[Records from a data collection]
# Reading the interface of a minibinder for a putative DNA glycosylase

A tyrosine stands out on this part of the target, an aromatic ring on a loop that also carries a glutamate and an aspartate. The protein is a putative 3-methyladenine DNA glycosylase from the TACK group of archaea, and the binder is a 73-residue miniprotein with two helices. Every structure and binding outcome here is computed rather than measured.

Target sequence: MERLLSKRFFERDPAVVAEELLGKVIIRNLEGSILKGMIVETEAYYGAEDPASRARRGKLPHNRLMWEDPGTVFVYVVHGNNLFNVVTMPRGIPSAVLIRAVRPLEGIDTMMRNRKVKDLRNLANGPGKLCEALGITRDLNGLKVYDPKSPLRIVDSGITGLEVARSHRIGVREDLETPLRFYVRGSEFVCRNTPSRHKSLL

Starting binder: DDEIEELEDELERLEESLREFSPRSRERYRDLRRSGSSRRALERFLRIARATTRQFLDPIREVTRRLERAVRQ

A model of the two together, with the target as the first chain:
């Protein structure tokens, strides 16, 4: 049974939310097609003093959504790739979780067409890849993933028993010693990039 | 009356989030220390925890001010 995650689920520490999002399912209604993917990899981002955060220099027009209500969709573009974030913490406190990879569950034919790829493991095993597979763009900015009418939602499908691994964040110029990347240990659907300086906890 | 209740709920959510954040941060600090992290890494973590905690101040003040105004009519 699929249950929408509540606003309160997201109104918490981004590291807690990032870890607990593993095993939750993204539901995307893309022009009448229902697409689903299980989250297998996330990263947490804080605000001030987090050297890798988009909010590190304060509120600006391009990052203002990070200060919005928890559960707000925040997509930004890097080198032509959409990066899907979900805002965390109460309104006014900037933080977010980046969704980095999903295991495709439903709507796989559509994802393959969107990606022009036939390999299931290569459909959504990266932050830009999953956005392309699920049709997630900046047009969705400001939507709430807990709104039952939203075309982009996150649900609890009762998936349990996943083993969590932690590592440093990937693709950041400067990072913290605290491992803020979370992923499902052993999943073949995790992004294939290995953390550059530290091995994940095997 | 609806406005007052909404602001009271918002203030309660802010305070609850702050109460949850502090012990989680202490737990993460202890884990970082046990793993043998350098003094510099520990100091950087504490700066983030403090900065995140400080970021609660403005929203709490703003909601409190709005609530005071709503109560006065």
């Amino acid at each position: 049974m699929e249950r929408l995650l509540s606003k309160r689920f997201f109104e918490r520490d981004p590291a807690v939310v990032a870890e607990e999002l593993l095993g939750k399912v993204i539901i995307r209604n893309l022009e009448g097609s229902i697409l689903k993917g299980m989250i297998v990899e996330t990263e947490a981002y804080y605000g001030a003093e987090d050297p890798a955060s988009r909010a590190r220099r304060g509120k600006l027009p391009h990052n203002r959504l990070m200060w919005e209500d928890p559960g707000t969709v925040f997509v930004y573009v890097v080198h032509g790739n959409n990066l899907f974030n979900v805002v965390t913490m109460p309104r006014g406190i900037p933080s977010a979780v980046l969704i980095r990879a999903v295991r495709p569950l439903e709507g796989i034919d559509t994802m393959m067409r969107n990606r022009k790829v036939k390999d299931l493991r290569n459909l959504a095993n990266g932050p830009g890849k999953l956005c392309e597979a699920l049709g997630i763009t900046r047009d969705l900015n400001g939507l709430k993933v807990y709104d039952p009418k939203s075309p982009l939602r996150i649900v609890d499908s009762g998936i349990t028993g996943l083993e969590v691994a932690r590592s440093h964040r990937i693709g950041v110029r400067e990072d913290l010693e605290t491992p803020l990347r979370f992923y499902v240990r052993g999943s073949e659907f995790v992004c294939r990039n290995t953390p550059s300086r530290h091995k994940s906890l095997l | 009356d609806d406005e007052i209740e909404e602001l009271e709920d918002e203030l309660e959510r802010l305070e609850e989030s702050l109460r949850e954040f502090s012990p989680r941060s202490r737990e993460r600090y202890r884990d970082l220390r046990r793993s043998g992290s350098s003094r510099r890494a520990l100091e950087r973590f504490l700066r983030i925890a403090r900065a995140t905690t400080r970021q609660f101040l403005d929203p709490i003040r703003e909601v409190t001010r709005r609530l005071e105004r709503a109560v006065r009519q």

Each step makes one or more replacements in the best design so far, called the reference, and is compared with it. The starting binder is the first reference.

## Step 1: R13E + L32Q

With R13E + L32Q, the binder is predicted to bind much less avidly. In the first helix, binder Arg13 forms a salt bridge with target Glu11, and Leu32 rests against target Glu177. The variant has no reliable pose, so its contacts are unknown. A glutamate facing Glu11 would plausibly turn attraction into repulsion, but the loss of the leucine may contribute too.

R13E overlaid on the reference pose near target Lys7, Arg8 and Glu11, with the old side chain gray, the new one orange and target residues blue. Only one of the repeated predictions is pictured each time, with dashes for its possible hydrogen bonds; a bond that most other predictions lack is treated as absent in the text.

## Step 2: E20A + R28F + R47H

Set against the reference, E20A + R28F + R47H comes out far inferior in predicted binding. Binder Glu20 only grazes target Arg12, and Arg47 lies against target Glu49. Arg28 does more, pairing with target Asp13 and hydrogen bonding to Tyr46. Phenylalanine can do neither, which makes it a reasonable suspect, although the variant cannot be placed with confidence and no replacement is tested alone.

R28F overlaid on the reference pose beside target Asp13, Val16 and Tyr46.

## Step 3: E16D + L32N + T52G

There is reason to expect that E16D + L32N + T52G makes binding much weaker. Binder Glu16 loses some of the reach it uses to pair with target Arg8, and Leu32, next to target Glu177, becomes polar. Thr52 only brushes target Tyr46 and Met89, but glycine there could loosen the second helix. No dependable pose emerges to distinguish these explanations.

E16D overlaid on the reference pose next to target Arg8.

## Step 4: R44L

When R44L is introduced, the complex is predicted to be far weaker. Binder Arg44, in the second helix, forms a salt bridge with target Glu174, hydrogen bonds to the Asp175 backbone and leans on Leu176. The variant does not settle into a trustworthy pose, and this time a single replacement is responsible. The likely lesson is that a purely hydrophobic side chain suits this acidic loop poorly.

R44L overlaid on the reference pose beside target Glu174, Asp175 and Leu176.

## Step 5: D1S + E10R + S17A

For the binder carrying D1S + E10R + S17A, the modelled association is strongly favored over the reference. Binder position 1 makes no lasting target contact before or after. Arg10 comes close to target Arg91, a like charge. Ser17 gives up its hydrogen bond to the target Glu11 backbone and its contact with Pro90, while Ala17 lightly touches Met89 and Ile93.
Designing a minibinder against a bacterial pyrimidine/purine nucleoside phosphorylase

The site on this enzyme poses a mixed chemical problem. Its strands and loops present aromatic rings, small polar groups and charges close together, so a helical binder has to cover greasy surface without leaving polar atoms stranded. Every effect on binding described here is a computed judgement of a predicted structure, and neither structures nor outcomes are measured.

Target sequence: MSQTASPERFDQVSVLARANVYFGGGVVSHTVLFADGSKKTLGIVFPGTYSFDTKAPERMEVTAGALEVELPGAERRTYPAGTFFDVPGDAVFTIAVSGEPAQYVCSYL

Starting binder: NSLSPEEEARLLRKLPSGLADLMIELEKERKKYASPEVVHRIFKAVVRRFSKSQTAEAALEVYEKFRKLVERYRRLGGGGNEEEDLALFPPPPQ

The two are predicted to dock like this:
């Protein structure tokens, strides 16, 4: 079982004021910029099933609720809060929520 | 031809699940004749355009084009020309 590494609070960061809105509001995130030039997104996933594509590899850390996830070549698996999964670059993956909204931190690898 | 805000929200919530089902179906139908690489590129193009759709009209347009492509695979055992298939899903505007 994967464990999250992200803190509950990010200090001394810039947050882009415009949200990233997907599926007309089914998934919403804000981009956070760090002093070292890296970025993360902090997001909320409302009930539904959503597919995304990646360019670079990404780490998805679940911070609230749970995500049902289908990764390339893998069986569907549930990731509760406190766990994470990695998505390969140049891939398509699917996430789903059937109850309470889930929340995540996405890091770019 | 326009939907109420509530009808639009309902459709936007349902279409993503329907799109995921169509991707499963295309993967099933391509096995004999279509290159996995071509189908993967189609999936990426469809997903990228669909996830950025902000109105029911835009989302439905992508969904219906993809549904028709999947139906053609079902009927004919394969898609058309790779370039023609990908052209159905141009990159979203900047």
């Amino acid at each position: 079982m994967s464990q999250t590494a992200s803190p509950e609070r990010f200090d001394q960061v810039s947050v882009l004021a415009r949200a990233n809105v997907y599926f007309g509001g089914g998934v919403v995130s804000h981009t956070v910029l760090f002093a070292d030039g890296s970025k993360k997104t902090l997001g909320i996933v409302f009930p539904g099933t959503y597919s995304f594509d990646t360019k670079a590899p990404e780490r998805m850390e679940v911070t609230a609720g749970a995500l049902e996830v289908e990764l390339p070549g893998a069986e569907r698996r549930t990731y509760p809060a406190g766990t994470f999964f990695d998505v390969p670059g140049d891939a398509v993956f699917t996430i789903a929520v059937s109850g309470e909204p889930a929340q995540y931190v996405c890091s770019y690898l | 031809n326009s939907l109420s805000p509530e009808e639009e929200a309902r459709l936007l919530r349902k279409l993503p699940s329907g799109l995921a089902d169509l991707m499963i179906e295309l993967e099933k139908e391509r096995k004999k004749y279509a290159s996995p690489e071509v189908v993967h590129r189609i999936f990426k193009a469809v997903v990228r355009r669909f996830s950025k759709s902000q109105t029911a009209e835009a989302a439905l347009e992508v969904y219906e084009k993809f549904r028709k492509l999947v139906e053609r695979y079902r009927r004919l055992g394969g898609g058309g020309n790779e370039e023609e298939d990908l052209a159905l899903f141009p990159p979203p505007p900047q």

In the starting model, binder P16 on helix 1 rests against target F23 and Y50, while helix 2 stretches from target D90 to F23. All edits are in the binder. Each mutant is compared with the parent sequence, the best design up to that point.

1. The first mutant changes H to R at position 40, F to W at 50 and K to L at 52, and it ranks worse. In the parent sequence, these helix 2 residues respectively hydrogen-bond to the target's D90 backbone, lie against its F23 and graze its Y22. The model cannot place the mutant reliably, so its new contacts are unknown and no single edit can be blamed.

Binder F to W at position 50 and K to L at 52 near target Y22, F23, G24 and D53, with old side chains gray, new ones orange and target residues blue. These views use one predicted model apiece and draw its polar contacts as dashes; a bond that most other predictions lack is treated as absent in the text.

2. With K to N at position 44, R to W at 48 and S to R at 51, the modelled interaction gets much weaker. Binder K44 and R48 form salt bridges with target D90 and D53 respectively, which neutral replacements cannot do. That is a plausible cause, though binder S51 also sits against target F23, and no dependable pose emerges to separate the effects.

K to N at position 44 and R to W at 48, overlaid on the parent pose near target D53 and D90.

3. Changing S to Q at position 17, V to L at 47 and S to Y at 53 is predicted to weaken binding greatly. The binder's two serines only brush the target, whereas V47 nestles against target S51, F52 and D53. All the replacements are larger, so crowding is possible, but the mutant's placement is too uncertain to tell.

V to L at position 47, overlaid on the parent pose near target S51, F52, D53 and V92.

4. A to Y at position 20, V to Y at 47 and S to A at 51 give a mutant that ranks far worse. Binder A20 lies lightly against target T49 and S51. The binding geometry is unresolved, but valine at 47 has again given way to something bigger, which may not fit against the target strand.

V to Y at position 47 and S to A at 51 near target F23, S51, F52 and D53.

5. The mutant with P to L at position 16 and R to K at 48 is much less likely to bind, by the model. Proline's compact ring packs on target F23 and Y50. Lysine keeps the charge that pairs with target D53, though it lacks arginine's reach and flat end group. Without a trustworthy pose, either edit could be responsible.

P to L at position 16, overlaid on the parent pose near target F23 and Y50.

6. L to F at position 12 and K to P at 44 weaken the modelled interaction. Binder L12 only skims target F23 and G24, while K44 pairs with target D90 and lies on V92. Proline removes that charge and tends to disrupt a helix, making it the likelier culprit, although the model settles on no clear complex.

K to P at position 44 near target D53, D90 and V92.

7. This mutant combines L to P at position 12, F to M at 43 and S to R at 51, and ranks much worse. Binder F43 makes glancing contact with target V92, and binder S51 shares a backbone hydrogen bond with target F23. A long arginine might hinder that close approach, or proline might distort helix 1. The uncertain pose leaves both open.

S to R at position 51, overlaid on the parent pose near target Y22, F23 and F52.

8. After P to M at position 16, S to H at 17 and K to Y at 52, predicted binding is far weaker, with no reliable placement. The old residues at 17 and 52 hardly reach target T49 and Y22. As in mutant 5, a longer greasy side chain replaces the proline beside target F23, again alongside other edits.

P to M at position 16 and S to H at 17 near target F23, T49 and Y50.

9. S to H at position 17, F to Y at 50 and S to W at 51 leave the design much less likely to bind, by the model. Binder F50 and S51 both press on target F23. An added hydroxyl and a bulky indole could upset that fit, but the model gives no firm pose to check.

What is needed – Would you copy, unchanged, the stretch of the records above that begins at the line containing "R44L overlaid on" and ends at the line containing "## Step 5: D1S + E10R + S17A", and only that?

Answer to the problem –
R44L overlaid on the reference pose beside target Glu174, Asp175 and Leu176.

## Step 5: D1S + E10R + S17A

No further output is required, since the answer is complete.